Но Мефодий Иванович протянул руку, и Карысь, залившись счастливым смехом, бросился к этой руке.
Они шли по песчаной косе к плашкоуту, и волны, лениво набегая на песок, облизывали их следы.
— Ты с Настькой-то не дерёшься? — спросил Мефодий Иванович.
— Не-е...
— А с лошади-то как звягнулся?
— ...
— Не убился?
— Там травка была.
— Повезло.
При всём уважении к Мефодию Ивановичу Карысь твёрдо решил отомстить Настьке за то, что она рассказала отцу про его падение с Чалки.

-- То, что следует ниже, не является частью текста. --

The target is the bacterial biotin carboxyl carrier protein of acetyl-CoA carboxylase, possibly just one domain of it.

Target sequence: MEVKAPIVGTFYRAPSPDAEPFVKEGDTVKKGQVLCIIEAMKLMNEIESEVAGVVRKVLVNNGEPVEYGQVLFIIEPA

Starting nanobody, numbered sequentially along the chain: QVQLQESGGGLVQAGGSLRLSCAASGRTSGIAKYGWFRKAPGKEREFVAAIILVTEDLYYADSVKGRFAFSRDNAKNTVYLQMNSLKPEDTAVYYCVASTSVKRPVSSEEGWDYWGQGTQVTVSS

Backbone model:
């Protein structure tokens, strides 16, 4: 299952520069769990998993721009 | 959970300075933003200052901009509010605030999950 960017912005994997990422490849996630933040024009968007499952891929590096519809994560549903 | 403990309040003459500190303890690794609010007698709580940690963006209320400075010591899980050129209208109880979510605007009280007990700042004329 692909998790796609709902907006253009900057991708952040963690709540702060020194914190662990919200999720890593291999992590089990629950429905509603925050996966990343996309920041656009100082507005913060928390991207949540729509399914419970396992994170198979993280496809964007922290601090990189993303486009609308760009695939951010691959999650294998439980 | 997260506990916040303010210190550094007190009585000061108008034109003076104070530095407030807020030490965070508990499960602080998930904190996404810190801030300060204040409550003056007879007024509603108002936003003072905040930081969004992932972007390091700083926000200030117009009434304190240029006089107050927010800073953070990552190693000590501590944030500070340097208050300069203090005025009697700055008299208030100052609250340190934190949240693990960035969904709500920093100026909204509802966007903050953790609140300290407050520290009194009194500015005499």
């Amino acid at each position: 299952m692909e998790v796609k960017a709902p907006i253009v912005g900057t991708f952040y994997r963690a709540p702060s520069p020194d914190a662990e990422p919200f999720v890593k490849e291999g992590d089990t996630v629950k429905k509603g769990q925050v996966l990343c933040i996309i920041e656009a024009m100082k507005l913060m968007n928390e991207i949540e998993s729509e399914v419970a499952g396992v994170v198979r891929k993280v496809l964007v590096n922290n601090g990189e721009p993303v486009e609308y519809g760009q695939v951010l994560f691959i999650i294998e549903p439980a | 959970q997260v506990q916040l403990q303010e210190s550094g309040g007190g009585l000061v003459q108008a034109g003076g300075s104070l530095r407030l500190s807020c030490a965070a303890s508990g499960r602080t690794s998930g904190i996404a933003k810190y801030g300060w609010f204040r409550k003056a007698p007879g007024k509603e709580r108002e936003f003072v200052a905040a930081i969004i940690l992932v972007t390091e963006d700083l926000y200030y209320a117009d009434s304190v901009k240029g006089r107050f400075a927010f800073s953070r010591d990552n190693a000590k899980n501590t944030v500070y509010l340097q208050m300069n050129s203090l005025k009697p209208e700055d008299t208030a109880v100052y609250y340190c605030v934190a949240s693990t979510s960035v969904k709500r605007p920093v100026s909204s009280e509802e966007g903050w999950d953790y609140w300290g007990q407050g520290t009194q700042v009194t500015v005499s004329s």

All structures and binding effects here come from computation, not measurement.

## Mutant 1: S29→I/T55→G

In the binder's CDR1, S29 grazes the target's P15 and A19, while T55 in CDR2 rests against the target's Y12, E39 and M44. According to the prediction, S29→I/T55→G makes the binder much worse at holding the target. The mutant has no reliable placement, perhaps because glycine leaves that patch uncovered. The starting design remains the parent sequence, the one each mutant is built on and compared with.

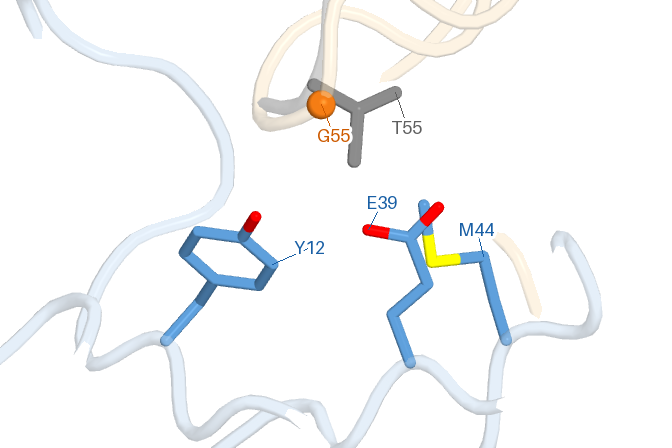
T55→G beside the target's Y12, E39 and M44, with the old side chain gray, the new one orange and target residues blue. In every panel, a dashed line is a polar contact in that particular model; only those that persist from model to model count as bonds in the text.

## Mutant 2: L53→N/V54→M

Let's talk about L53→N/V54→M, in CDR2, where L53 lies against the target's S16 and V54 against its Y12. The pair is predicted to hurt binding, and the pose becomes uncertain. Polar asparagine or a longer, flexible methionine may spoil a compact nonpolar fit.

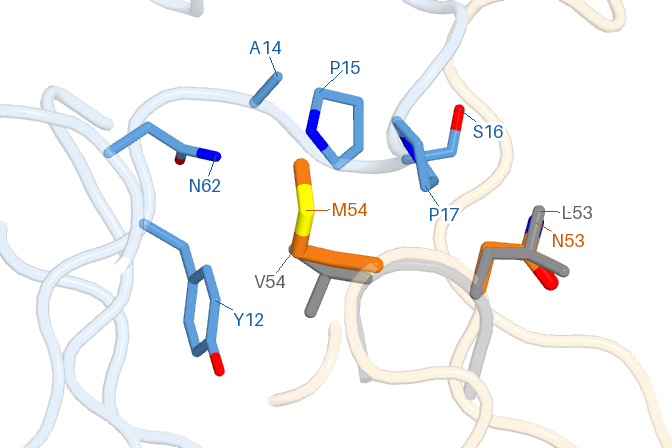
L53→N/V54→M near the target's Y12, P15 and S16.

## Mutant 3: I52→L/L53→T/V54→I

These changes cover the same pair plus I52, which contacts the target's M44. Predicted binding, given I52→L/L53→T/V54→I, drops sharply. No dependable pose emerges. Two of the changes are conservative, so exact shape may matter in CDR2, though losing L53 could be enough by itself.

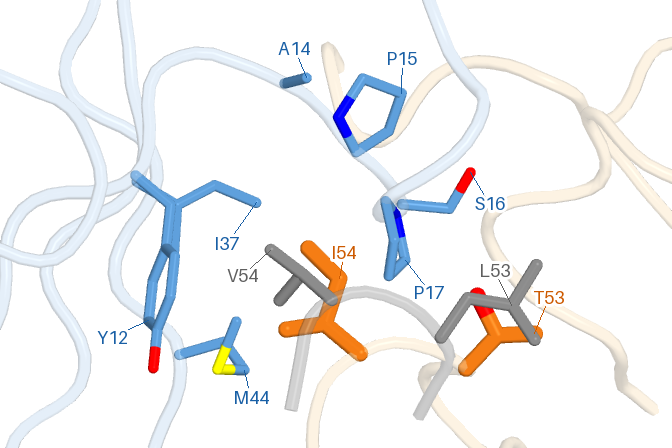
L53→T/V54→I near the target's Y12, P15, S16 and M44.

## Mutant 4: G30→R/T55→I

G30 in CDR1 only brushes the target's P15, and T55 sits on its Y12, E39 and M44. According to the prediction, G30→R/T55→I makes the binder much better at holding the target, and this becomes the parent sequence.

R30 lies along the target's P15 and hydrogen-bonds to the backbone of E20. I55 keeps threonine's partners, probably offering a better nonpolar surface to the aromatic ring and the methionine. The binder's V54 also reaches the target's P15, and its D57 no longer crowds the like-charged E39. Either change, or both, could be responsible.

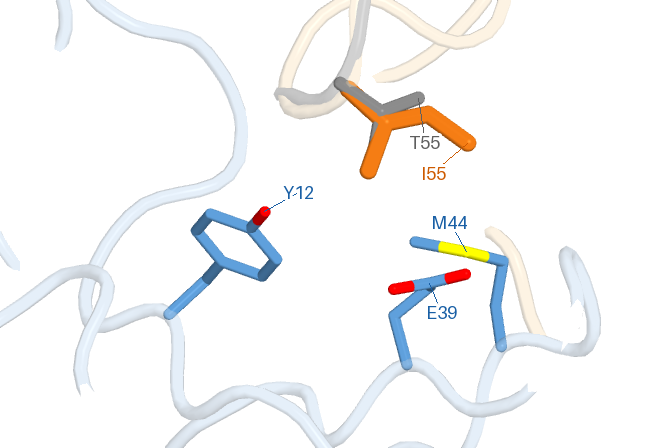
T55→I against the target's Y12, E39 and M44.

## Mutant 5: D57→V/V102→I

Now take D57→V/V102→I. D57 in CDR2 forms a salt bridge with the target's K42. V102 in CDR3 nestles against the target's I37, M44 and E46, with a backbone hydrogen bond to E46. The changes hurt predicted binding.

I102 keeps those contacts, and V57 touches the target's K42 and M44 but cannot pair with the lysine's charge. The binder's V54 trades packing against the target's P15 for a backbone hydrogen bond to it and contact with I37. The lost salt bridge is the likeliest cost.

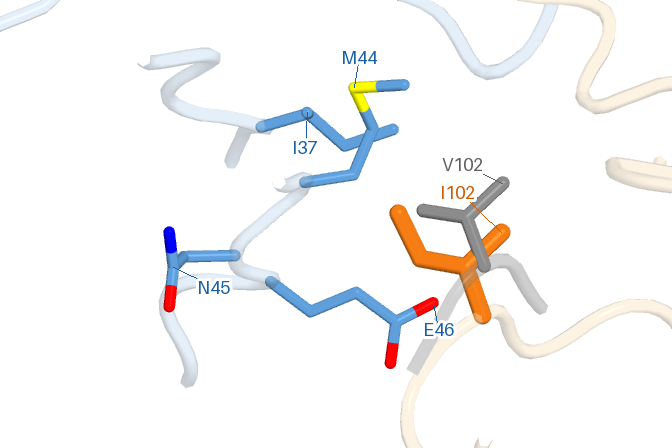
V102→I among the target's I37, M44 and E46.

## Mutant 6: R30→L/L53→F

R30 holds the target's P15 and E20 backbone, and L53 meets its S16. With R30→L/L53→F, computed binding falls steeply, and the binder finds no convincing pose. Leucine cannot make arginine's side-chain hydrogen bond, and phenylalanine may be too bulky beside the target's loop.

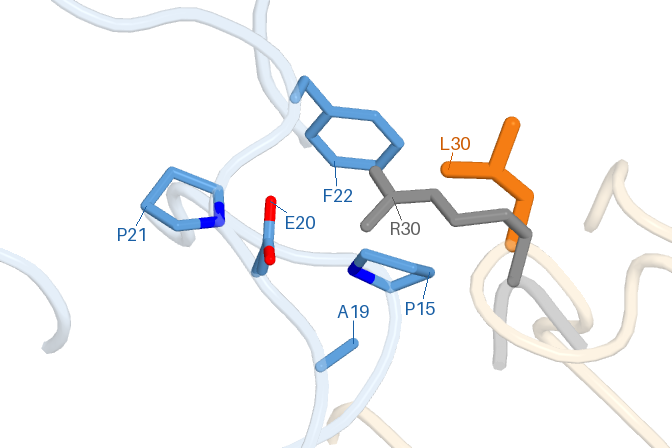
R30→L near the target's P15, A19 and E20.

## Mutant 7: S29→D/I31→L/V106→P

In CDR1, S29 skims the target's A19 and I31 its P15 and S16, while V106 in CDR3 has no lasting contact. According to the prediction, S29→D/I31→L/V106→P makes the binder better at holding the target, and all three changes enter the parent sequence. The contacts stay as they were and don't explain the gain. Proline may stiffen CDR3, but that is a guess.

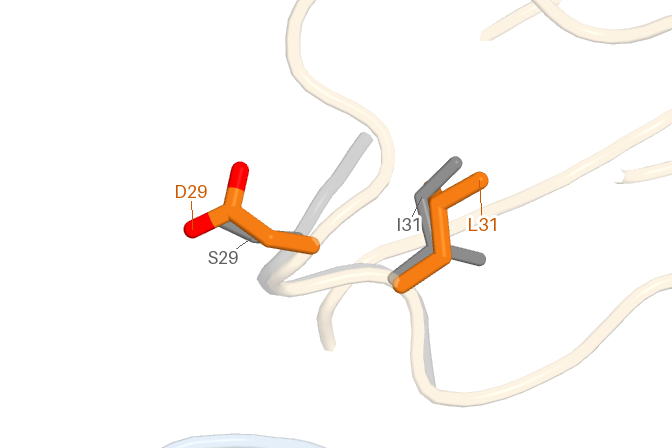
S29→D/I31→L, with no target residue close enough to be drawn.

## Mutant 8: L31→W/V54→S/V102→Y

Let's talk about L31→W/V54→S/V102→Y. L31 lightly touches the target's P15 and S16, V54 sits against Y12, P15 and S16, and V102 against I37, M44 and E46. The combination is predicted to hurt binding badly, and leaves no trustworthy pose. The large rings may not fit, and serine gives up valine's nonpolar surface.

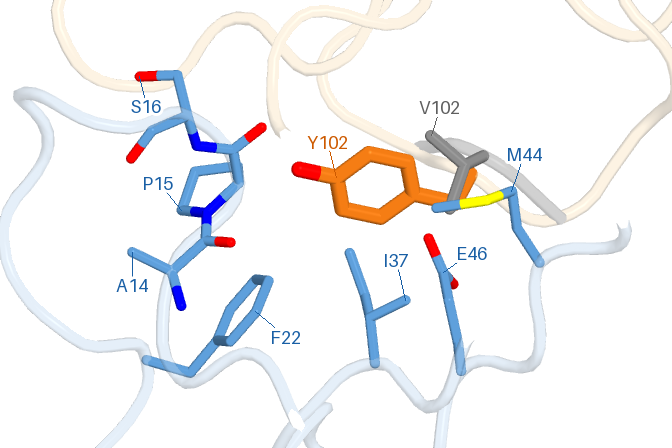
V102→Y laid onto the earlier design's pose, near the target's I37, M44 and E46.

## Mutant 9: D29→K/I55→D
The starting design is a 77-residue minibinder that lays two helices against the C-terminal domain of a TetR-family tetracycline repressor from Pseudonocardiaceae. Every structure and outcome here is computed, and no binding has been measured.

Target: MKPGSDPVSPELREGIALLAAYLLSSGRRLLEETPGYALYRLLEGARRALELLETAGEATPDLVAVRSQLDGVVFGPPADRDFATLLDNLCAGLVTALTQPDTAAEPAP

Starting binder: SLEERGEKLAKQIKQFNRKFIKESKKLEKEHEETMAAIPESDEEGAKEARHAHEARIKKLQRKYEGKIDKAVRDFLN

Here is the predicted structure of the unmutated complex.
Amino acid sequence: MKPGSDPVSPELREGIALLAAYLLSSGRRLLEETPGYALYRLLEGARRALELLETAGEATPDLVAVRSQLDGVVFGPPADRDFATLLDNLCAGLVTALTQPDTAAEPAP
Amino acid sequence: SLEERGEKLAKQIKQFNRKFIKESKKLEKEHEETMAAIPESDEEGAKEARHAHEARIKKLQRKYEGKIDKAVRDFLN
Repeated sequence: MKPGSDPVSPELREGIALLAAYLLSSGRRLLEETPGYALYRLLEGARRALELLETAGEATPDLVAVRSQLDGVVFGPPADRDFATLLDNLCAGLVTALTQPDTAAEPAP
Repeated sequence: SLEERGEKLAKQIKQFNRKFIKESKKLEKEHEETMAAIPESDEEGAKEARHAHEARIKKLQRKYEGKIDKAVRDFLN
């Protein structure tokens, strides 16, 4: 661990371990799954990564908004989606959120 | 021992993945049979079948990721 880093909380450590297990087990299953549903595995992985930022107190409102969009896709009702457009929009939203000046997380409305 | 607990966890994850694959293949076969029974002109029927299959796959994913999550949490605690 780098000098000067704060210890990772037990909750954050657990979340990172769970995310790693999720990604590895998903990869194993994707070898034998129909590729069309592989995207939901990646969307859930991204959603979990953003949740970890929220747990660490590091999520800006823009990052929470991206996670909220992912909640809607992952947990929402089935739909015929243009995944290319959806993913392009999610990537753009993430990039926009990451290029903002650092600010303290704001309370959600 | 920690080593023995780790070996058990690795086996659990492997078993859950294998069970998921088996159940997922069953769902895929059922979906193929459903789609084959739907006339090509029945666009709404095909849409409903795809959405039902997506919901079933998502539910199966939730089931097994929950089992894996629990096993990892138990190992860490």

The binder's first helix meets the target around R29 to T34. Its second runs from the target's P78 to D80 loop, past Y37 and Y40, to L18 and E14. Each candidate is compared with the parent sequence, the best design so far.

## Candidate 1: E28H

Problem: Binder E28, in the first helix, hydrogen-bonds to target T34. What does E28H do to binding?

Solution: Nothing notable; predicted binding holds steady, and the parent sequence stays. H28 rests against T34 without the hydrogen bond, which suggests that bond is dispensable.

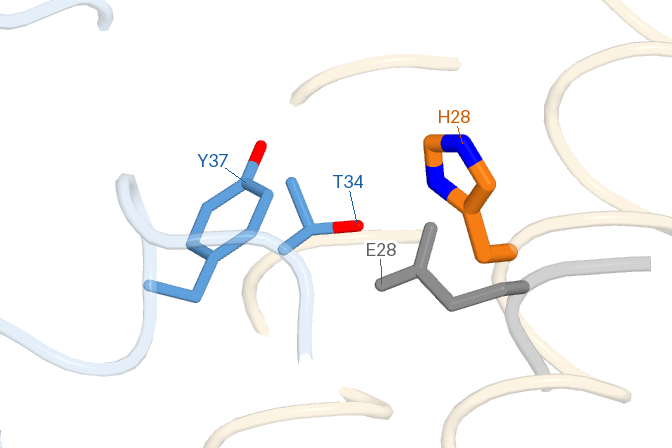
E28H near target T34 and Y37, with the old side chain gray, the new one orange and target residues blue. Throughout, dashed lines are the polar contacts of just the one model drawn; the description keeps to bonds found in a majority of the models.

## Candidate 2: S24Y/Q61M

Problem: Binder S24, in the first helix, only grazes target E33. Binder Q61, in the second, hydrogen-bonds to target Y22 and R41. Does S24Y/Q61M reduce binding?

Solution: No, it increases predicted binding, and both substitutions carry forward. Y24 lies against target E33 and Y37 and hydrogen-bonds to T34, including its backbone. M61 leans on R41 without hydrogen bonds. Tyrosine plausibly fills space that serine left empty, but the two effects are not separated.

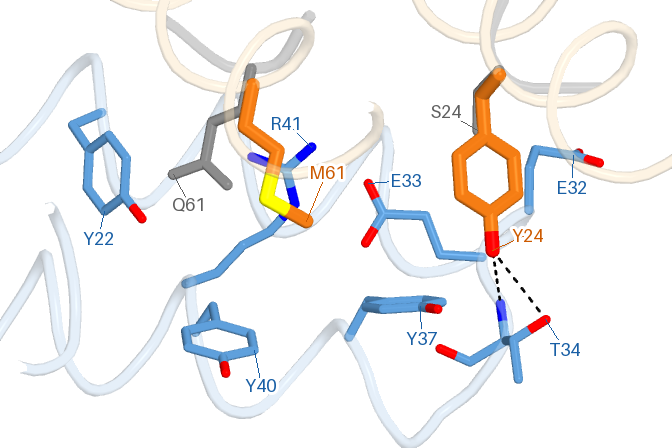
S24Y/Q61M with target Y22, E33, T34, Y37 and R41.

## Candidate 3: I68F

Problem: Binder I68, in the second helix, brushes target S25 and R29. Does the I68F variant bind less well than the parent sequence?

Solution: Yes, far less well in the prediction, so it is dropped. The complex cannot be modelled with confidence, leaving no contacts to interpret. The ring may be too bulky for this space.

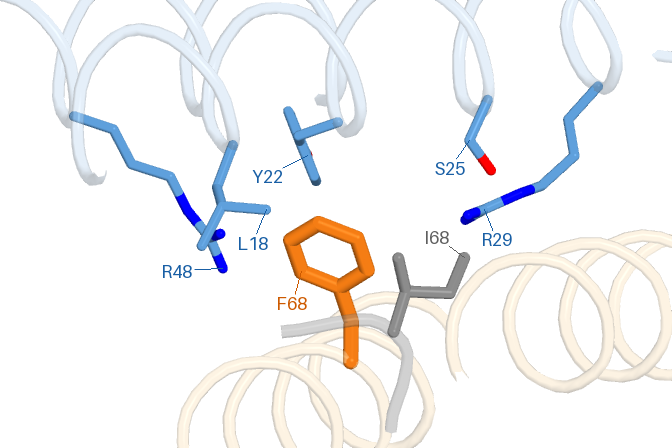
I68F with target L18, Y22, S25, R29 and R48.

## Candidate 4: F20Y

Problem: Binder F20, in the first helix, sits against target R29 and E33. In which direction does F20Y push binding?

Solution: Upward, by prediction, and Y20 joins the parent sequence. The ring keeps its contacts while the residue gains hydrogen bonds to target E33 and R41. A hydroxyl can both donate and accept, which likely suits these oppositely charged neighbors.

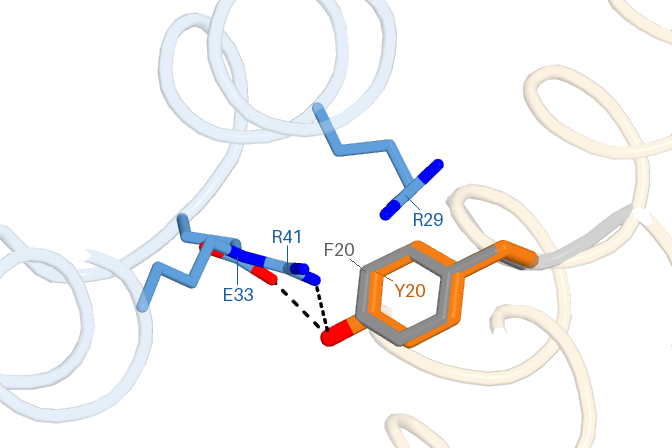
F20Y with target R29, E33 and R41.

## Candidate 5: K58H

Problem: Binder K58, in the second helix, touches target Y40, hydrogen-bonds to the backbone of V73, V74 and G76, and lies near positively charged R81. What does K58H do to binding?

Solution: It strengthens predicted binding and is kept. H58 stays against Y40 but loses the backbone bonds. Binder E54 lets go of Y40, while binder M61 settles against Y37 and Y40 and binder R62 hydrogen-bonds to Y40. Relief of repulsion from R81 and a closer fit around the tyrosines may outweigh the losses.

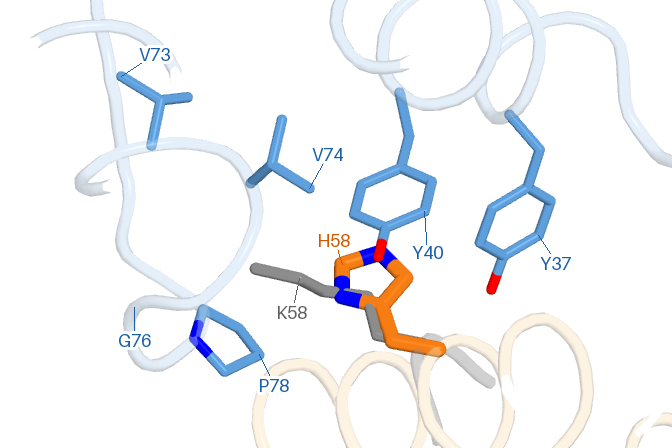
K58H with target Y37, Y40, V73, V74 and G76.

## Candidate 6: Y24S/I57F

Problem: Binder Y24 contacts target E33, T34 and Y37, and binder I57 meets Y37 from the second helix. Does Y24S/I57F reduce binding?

Но вот плашкоут и рыбаки. С Амура подходят и подходят лодки с громадными серебристыми рыбами. В брезентовых робах, высоких резиновых сапогах, рыбаки шутят и смеются. Они легко поднимают сразу но две рыбины и перебрасывают их через борт плашкоута. И рыбины, жарко взблёскивая на солнце, тяжело падают, брызгая во все стороны серебристой чешуёй. Карысь смотрит, смотрит и постепенно начинает жалеть этих рыбин, жадно хватающих воздух широко открытым ртом. Он тихонько взбирается по шаткому трапу на плашкоут и, поражённый, замирает; великое множество рыбин толстым, шевелящимся слоем лежит на палубе плашкоута. Они плавают друг по другу, вяло бьют друг друга хвостами. От их движения в воздухе какой-то неясный шорох — стон ли, вздох. Неожиданно рядом с Карысем одна из рыбин высоко подпрыгнула и чуть не вывалилась за низкий борт плашкоута. Она упала, подёргалась, затихла и начала медленно уходить вниз. Вначале исчезла голова, потом треугольные плавники, и, когда наверху остался только один хвост, Карысь схватился за этот хвост и потянул. Он думал, что будет тяжело, но рыбина легко и мягко всплыла над другими рыбинами и часто захлопала крышками жабер.
— Тебе больно? — тихо спросил Карысь и ладошкой погладил рыбу, ощущая холод и жизнь под рукой. Но рыба не шевелилась и не отвечала Карысю. Тогда он взял её обеими руками, перетянул через борт и головой вниз осторожно выпустил в воду. До воды было метр, не больше, но рыбина успела два раза перевернуться и упала боком, сильно всплеснув набежавшую волну. Она на мгновение скрылась, а потом всплыла вверх серебристым брюшком. Волны мягко покачивали её и потихоньку относили вдоль корпуса плашкоута. Карысь шёл следом и видел, как рыбина начала мелко шевелить плавниками, потом хвостом, и так, вверх брюшком, вдруг поплыла от плашкоута. Он счастливо посмотрел ей вслед и взялся за хвост следующей рыбины. Эта была совсем живая, и едва Карысь склонился над водой, как она легко выскользнула у него из рук и мгновенно скрылась в глубине. Карысь посмотрел на пустые руки и радостно засмеялся.